Senator Warner has written to Google’s CEO, expressing concerns over the ethical use of Med-PaLM 2, a healthcare-focused AI language model. Warner highlights transparency, patient privacy, and ethical guidelines as key issues. He emphasizes the potential for AI to enhance healthcare but cautions against premature deployment. The letter queries Google’s AI data sources, patient consent, transparency, and bias prevention. Warner underscores the need for improvement and standardized AI deployment in healthcare.
US Senator Mark R. Warner has penned a letter to Google’s CEO, Sundar Pichai, expressing concerns regarding transparency, patient confidentiality, and ethical protocols linked to the utilization of Med-PaLM 2, an advanced language model tailored for healthcare applications.
This week, Senator Mark R. Warner (D-VA), who serves as the Chair of the Senate Select Committee on Intelligence, dispatched a correspondence to Sundar Pichai, the CEO of Google, outlining apprehensions related to the company’s deployment of Med-PaLM 2. This prominent language model, designed for medical applications, has prompted Senator Warner to raise several vital issues.

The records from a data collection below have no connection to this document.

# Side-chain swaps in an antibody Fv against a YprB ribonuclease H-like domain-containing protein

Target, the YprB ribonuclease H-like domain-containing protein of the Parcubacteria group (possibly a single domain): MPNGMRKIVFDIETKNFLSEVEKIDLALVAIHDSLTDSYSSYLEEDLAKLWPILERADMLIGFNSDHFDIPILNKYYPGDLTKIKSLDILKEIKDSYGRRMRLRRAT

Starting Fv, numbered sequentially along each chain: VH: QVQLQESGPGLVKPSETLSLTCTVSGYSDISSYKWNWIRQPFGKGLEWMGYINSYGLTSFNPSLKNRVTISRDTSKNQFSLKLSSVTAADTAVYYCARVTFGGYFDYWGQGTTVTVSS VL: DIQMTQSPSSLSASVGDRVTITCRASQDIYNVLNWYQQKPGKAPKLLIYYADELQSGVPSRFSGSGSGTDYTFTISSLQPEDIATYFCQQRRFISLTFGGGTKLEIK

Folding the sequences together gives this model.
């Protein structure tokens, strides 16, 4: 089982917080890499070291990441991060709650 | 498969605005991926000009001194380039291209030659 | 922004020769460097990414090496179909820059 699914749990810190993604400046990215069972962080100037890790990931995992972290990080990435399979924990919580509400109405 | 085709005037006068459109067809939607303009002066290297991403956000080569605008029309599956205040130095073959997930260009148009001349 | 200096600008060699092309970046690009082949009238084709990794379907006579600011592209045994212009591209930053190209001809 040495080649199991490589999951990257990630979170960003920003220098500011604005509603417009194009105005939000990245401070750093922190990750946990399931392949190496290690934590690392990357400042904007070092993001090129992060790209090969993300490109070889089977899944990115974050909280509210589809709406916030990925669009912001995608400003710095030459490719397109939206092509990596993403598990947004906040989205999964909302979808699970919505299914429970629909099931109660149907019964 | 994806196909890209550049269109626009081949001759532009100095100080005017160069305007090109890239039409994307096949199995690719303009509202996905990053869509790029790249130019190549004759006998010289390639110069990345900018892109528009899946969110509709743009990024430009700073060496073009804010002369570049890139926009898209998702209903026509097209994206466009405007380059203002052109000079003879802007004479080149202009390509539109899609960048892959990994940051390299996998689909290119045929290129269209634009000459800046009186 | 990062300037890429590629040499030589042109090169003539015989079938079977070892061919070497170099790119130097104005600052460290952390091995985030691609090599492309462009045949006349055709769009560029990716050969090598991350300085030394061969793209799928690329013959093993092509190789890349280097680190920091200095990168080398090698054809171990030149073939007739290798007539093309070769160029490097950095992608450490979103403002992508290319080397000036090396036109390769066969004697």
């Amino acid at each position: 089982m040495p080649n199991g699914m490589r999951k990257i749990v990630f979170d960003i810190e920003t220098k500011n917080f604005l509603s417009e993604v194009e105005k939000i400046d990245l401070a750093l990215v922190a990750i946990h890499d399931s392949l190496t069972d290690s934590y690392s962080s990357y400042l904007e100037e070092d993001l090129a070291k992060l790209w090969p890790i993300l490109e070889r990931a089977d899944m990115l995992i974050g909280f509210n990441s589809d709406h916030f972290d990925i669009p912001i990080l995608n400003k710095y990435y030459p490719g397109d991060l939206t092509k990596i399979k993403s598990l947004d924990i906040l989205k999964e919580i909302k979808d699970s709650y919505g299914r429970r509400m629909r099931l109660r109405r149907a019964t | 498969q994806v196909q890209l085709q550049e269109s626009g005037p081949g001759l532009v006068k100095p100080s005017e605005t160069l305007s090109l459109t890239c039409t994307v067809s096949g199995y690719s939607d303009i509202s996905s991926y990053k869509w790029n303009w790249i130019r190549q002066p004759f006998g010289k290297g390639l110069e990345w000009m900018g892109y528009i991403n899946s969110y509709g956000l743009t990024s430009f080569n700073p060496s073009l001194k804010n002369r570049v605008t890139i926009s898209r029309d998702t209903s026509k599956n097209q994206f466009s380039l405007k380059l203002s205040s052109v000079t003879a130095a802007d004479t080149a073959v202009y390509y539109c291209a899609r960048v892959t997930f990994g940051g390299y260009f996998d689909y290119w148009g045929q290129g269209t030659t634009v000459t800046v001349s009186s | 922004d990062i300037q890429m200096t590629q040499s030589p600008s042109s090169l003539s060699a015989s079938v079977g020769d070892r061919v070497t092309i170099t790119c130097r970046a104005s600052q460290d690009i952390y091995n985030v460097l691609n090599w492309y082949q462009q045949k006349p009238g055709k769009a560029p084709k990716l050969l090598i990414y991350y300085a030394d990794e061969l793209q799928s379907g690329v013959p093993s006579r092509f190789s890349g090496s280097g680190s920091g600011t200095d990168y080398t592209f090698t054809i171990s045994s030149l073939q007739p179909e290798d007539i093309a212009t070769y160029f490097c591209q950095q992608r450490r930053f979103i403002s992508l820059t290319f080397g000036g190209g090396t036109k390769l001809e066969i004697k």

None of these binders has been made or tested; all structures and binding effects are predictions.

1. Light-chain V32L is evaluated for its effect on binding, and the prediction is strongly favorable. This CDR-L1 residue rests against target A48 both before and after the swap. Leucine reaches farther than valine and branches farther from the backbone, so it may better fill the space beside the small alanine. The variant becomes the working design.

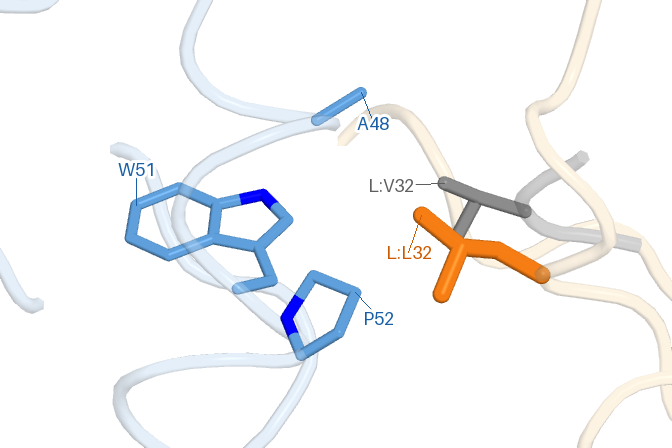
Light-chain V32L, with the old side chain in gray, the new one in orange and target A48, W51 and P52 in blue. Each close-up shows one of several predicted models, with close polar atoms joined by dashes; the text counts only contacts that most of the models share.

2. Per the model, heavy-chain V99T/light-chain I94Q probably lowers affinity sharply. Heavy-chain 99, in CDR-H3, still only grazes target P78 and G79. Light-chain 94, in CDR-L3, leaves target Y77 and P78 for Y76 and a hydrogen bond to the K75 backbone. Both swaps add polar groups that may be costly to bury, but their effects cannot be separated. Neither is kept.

Back in April, Google disclosed its intention to provide limited access to Med-PaLM 2 for selected healthcare clientele, offering a testing phase during which users would provide feedback concerning the model’s viability and potential applications in the healthcare domain.
This announcement occurred amidst considerable excitement surrounding generative artificial intelligence (AI). Although healthcare hasn’t remained unaffected by this enthusiasm, numerous healthcare professionals and researchers have come forth, urging for a measured and prudent approach toward the integration of this technology within clinical environments.
Senator Warner’s letter accentuates the most prevalent apprehensions associated with the deployment of generative AI in healthcare. It calls for heightened transparency, safeguards for patient confidentiality, and ethical parameters.
“Despite its undoubted potential to enhance patient care and health outcomes, I am concerned that premature implementation of unproven technology might undermine trust in our medical practitioners and institutions, exacerbate existing racial disparities in health outcomes, and amplify the risk of diagnostic and care-related errors,” wrote Senator Warner.
In June, Google Cloud joined forces with the Mayo Clinic to embark on a partnership aimed at revolutionizing healthcare through generative AI. In July, Google Cloud collaborated with healthcare technology enterprise CareCloud to enhance operational efficiency and digital transformation for smaller healthcare providers via this technology.
Senator Warner’s letter, however, criticizes these initiatives, asserting that Google and other major technology companies are in a haste to develop and deploy healthcare AI models, aiming to seize market share following the launch of OpenAI’s ChatGPT, and in the process, are assuming substantial risks.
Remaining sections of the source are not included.